To measure the spatial variation in the pressure field, the hydrophone was mounted on a computer-controlled three-axis motorized translation stage (MTS25-Z8, Thorlabs GmbH). The scan area in the imaging plane was 20 × 20 mm, with a lateral resolution of 0.37 mm. 25 pulse measurements were averaged at each point of the imaging plane to increase the signal to noise ratio. A typical scan took 3–4 h.

Computation of source phases for complex wavefronts

We used the Iterative Angular Spectrum Approach (IASA) to compute the relative phase shift for individual transducer elements required in generating the programmed wavefront1,35,36. The phase distribution of the transducer elements is determined by iteratively propagating a wave from the target plane to the transducer plane and back, with amplitude constraints being applied in each plane. In our adaptation of the IASA algorithm, we applied an amplitude constraint per pixel to match the experimentally measured phase shift-dependent amplitude. The amplitude constraints for every iteration are set separately and explicitly. The algorithm converges in a few tens of iterations to yield the desired phase map. We performed 50 iterations for every wavefront to accurately compare the performance of OPATs for different applications.

To set the transducer phases for fields with higher resolutions than the driving array, we subdivided the transducer elements into multiple pixels and assumed a uniform phase output of all pixels corresponding to a single element. The relative phase shift for individual transducer elements is then calculated by averaging the obtained phase shift for all pixels comprising one element. The algorithm provides good experimental results, which are consistent with the theoretically predicted wavefronts.

The IASA-computed phase distribution is then converted to a light intensity using a look-up table based on the experimentally measured curves provided in Fig. 2.
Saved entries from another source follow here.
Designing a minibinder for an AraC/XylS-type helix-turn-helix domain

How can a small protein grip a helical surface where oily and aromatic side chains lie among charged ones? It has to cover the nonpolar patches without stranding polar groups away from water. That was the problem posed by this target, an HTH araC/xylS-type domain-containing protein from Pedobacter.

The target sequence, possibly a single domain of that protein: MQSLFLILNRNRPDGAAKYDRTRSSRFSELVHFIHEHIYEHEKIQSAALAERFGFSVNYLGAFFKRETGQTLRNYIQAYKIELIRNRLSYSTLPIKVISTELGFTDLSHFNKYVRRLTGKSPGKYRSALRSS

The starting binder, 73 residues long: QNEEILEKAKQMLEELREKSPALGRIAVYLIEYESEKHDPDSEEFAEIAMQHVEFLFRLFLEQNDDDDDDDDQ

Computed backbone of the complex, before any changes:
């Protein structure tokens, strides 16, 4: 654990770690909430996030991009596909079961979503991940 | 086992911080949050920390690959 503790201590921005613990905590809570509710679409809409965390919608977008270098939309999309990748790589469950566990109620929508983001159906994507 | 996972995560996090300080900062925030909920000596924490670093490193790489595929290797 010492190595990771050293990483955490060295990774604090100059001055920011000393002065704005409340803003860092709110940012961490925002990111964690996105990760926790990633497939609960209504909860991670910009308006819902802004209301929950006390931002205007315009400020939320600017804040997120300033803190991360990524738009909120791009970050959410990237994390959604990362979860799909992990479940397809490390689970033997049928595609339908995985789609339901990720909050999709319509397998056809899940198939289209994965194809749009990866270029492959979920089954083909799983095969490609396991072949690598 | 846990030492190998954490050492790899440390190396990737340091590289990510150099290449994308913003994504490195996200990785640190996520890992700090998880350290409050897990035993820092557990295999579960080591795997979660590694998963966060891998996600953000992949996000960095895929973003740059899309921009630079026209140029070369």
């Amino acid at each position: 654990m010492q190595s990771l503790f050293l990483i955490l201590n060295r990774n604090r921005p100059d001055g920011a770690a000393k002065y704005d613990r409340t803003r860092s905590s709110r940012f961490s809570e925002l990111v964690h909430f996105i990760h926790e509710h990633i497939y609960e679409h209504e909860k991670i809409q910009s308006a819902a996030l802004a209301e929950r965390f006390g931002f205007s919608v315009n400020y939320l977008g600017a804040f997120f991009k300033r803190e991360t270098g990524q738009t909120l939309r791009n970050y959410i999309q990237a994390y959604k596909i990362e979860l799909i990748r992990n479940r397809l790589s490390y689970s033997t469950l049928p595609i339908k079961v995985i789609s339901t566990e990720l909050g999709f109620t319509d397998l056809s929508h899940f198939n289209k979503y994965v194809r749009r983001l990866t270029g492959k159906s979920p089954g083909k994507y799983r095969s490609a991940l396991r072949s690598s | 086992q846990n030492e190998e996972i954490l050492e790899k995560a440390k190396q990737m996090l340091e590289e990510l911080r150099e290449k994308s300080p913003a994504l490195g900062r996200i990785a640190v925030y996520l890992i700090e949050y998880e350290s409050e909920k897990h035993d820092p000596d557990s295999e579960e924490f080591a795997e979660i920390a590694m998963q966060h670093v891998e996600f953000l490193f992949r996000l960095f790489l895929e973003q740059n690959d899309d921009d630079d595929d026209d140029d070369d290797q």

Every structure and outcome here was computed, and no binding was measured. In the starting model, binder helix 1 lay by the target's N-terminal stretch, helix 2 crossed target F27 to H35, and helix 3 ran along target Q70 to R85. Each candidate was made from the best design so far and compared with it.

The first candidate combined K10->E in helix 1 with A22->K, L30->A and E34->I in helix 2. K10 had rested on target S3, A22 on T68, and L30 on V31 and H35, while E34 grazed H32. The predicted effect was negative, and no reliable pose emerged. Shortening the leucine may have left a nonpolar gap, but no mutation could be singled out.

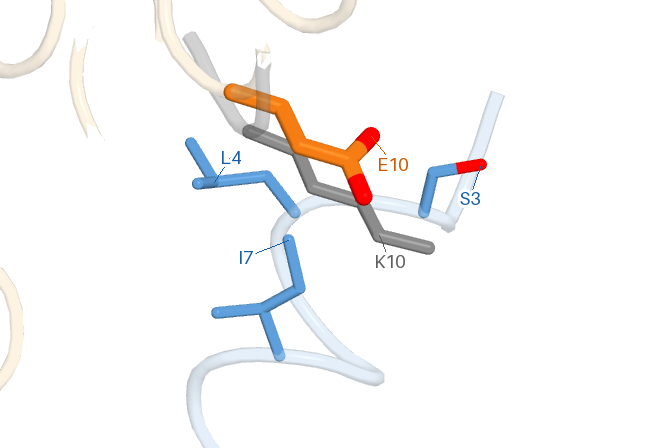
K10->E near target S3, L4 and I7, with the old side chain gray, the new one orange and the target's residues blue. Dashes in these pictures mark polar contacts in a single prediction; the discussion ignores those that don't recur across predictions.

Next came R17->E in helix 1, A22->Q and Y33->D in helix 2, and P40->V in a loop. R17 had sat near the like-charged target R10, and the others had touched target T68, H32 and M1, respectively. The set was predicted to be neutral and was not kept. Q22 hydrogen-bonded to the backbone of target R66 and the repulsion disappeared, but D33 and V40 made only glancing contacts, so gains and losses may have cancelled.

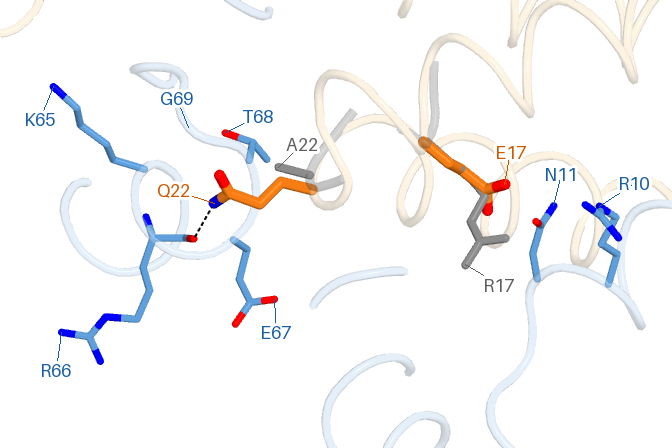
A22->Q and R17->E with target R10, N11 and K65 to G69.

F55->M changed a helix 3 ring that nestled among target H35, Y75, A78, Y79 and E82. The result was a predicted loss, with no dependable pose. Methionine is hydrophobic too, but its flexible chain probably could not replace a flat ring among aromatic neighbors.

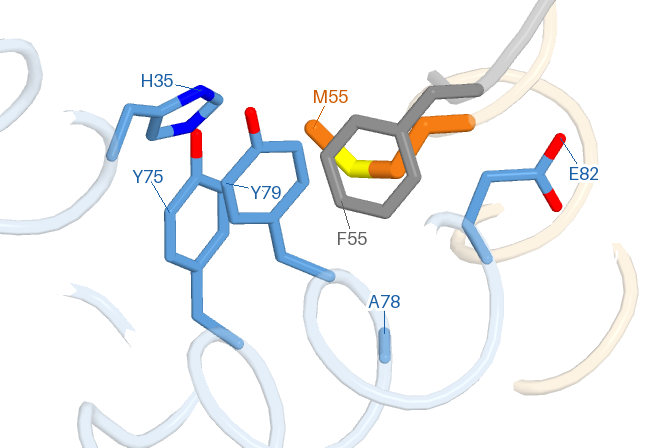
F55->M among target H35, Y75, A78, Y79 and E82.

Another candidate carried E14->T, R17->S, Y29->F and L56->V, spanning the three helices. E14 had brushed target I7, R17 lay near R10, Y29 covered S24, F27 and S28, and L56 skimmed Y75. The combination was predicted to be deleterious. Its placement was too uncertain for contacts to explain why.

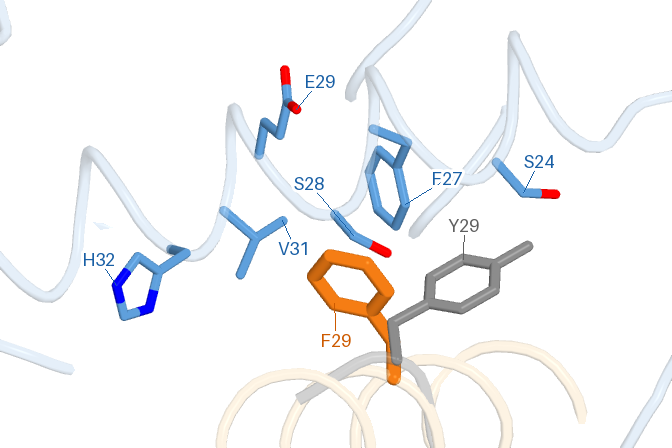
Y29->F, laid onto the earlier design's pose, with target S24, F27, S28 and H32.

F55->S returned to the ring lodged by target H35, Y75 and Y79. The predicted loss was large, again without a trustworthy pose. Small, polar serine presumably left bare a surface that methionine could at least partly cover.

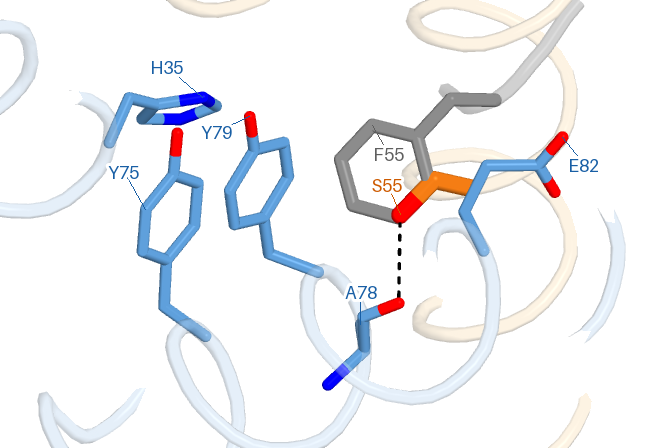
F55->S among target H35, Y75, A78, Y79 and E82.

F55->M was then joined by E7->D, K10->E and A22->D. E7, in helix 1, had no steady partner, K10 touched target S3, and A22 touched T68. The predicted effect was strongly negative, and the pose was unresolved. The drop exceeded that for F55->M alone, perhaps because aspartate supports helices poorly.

Bandwidth measurement for the light-addressable phase shifter circuit

It is known that for an RC circuit the phase shift angle of the output electrical signal changes as a function of operational frequency, and the rate of change depends on the temporal characteristics of the circuit37. Hence, to manipulate the phase of ultrasound waves over a wide frequency range, one of the most effective approaches is to design a band-pass circuit with an appropriate Q-factor. Since piezoelectric transducers can be modeled as a frequency-dependent capacitive load CT(F)38, we characterized the OPAT frequency-dependent performance by substituting the transducer by equivalent non-polarized thin film capacitors. We measured the phase modulation depth (ΔϕT) of the output electrical signal (VT) with respect to the input electrical signal (Vi) for different capacitors corresponding to specific driving frequencies. For each capacitance CT, the modulation depth was determined by varying the intensity of incident light across its full range.

Transducer array

The matrix array transducer was custom made in an 11 × 11 element configuration. First, a 1–3 PZT composite material was generated from bulk PZT using a dice and fill technique. The composite plate was then applied a backing carrier material and the matrix structure was generated with a new dicing step. Dicing was performed with a kerf of 250 μm and a resulting pitch of 2.81 mm. Individual contacting of the elements was generated from bottom side. The array gaps were filled with an epoxy material and a common ground electrode was applied using a sputtering process on the top side. A matching layer was then applied for optimization of transducer bandwidth. After housing integration, a protective coupling layer made of soft silicone was applied. The phase shifted signals were sent to a 11 × 11 transducer array via a multi-micro coaxial cable terminated with an ITT Cannon connector39, which could be connected to the OPAT for transfer of electrical power. The capacitance CT of individual elements is measured to be in the range 301.7–309.2 pF.